Он машинально кивнул головой.

— Вы обреетесь, да? А то Нил Андреич увидит — рассердится. Он терпеть не может бороды: говорит, что только революционеры носят ее.

— Все сделаю, что хочешь, — нежно сказал он. — Зачем только ты любишь Викентьева?

— Опять! Вот вы какие: сами затеяли разговор, а теперь выдумали, что люблю. Уж и люблю! Он и мечтать не смеет! Любить — как это можно! Что еще бабушка скажет? — прибавила она, рассеянно играя бородой Райского и не подозревая, что пальцы ее, как змеи, ползали по его нервам, поднимали в нем тревогу, зажигали огонь в крови, туманили рассудок. Он пьянел с каждым движением пальцев.

— Люби меня, Марфенька: друг мой, сестра!.. — бредил он, сжимая крепко ее талию.

— Ох, больно, братец, пустите, ей-богу, задохнусь! — говорила она, невольно падая ему на грудь.

Он опять прижал ее щеку к своей и опять шептал:

— Хорошо тебе?

— Неловко ногам.

Он отпустил ее, она поправила ноги и села подле него.

— Зачем ты любишь цветы, котят, птиц?

— Кого же мне любить? — Меня, меня!

— Ведь я люблю.

— Не так, иначе! — говорил он, положив ей руки на плечи.

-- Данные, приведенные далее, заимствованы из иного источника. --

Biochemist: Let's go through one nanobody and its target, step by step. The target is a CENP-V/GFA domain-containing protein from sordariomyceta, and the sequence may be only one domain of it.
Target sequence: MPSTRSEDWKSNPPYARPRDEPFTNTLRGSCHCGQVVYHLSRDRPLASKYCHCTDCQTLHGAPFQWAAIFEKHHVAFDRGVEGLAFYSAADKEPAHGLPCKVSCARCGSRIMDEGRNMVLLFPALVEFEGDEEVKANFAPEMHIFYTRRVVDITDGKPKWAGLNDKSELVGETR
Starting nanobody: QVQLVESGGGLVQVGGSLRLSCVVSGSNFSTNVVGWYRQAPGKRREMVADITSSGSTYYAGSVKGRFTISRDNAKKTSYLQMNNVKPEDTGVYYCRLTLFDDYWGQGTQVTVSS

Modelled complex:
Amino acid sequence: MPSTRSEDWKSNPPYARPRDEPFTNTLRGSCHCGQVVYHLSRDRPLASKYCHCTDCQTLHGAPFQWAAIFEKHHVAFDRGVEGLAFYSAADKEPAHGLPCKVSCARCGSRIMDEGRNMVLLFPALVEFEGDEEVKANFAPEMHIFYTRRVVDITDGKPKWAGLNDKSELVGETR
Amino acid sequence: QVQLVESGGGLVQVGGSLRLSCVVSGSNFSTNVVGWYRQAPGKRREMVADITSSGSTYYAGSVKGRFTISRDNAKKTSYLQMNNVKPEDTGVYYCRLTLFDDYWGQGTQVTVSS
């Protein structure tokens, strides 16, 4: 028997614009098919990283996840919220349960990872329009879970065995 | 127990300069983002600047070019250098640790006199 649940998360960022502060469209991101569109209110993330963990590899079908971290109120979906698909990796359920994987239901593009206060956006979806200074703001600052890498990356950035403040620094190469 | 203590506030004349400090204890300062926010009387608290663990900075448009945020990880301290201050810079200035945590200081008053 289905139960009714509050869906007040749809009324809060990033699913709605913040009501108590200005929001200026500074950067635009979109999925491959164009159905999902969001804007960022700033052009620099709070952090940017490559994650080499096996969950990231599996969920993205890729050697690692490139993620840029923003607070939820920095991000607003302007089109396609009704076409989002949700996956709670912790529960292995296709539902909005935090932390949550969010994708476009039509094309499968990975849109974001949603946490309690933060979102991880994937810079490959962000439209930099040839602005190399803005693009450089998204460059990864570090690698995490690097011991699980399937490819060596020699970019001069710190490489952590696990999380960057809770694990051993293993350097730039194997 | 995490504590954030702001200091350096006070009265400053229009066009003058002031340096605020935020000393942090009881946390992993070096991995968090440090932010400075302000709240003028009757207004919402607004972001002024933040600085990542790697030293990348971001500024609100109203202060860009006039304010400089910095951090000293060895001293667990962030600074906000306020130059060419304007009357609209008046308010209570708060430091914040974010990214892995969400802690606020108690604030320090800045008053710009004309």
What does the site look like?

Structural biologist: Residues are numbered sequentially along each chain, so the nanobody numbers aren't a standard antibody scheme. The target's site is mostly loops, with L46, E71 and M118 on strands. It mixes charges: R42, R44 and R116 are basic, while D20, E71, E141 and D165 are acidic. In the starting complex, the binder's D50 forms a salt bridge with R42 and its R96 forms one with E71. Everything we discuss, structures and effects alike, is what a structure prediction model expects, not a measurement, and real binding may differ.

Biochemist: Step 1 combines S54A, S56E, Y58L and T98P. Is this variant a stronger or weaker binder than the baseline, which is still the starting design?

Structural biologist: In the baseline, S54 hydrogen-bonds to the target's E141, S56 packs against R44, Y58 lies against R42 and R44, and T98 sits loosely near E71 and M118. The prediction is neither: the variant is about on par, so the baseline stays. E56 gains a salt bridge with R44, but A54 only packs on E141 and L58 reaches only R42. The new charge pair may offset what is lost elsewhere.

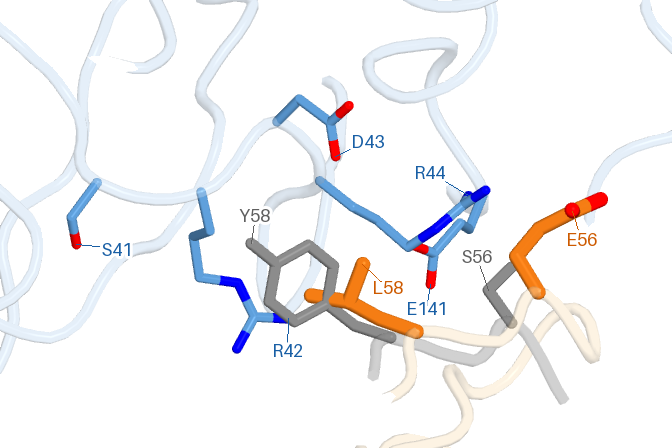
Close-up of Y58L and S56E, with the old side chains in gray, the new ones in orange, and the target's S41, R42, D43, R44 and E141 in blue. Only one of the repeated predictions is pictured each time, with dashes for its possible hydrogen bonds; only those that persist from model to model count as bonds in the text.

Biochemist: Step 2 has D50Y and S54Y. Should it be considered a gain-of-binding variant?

— Вон одна звездочка, вон другая, вон третья: как много! — говорила Марфенька, глядя на небо. — Ужели это правда, что там, на звездах, тоже живут люди? Может быть, не такие, как мы… Ах, молния! Нет, это зарница играет за Волгой: я боюсь грозы… Верочка отворит окно и сядет смотреть грозу, а я всегда спрячусь в постель, задержу занавески, и если молния очень блестит, то положу большую подушку на голову, а уши заткну и ничего не вижу, не слышу… Вон звездочка покатилась! Скоро ужинать! — прибавила потом, помолчав. — Если б вас не было, мы бы рано ужинали, а в одиннадцать часов спать; когда гостей нет, мы рано ложимся.